Puerto Rico, 2005). [N/R]
Correctional officer was not shown to have
acted with deliberate indifference when he allegedly backed a van in which
a prisoner was being transported into another vehicle, injuring him. The
officer had to act quickly to react to unforeseen traffic circumstance
and decide how best to move the van away from oncoming traffic. Alexander
v. Perrenoud, No. 04-3846, 134 Fed. Appx. 938 (7th Cir. 2005). [N/R]
Failure to provide prisoner with a seatbelt
while transporting him, while handcuffed, in bus, did not violate his constitutional
rights. Additionally, claims that he was injured through negligent or reckless
operation of the bus by the driver could not be pursued as federal civil
rights claims. Prisoner could proceed, however, on his claims that prison
medical personnel were deliberately indifferent to his serious medical
needs caused by his injuries in the accident. Carrasquillo v. City of New
York, 324 F. Supp. 2d 428 (S.D.N.Y. 2004). [N/R]
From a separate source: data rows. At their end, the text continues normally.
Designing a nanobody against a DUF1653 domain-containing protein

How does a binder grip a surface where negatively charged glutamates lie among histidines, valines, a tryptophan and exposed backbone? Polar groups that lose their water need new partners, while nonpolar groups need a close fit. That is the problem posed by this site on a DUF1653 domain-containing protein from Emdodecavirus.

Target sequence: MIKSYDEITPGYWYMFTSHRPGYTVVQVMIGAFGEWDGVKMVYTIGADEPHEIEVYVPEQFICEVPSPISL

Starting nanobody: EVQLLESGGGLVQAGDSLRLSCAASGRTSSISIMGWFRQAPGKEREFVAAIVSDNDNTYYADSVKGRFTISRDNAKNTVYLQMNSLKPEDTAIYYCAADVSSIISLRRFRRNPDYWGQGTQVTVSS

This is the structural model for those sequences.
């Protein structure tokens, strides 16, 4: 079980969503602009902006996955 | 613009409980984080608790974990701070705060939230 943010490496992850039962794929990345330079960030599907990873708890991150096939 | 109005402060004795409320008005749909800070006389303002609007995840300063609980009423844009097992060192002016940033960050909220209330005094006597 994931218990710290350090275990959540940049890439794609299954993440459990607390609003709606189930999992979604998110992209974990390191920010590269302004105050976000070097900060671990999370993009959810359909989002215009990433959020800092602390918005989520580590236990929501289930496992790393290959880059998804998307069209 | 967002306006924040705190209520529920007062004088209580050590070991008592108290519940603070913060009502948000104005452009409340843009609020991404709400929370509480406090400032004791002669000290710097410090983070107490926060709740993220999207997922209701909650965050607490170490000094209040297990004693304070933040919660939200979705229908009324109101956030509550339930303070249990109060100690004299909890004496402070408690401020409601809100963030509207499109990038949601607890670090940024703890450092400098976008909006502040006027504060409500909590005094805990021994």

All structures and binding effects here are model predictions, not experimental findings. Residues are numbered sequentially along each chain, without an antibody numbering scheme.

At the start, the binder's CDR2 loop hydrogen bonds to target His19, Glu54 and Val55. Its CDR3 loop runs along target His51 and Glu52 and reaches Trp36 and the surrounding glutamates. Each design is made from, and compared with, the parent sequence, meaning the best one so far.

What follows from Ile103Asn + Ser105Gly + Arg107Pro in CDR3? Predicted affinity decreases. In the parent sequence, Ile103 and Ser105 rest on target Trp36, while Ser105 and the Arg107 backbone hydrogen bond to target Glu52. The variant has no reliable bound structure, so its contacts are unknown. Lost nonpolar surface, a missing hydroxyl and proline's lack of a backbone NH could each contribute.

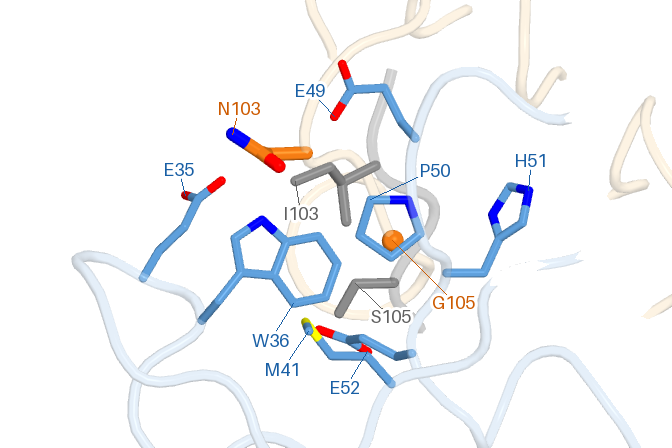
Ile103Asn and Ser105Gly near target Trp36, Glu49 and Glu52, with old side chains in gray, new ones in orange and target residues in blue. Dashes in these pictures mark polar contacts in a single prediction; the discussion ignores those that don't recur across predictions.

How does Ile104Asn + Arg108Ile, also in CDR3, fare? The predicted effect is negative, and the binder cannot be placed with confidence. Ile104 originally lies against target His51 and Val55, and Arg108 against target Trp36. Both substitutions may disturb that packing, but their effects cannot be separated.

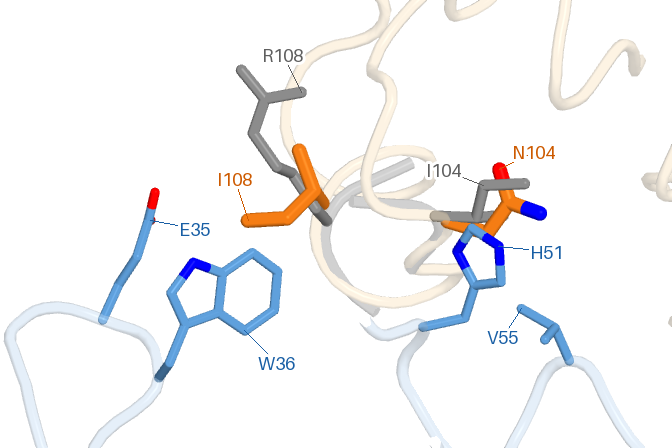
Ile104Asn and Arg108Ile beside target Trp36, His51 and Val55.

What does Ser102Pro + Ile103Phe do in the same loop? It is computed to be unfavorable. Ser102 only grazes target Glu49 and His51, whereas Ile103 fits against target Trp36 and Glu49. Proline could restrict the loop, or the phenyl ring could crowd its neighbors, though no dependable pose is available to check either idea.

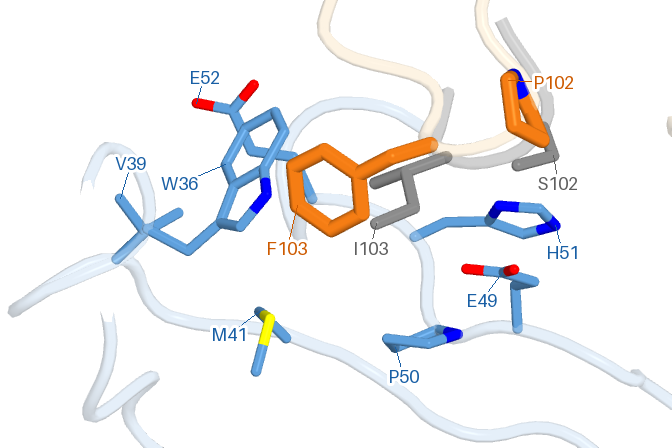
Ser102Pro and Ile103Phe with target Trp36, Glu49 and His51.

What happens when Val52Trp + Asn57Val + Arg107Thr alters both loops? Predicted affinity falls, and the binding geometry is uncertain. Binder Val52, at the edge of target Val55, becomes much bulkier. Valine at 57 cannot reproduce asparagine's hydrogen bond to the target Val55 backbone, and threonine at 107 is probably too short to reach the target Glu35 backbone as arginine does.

Sheriff's refusal to transport a pretrial
detainee to the courthouse for a civil personal injury case unrelated to
his criminal case did not violate his right of access to the courts. Sheriff's
action was not taken for a punitive purpose and had a rational relationship
to a legitimate interest in keeping detainees in jail unless absolutely
necessary. Simmons v. Sacramento County Superior Court, No. 01-16309, 318
F.3d 1156 (9th Cir. 2003). [2003 JB Jun]
295:108 Prisoner's
claim that he was negligently injured while being transported in a sheriff's
bus from a prison to a court proceeding was insufficient, even if true,
to support a federal civil rights lawsuit for a violation of due process
rights. Johnson v. City of Philadelphia, #00-0150, 2001 U.S. Dist. LEXIS
2520 (E.D.Pa.).
278:26 Department's
action of purchasing patrol wagons without safety nets and using them to
transport detainees did not constitute deliberate indifference to a substantial
risk of serious harm; no federal civil rights liability for injuries detainee
suffered when thrown about by vehicle motions after being placed in wagon
with his hands cuffed behind his back. Spencer v. Knapheide Truck Equipment
Co., #98-3717, 183 F.3d 902 (8th Cir. 1999).
225:139 Federal
appeals court rules that trial court did not have authority to order state
prison officials to transport prisoner 200 miles away for medical examination
needed as evidence in federal civil rights suit against county jail facility.
Ivey v. Harney 47 F.3d 181 (7th Cir. 1995).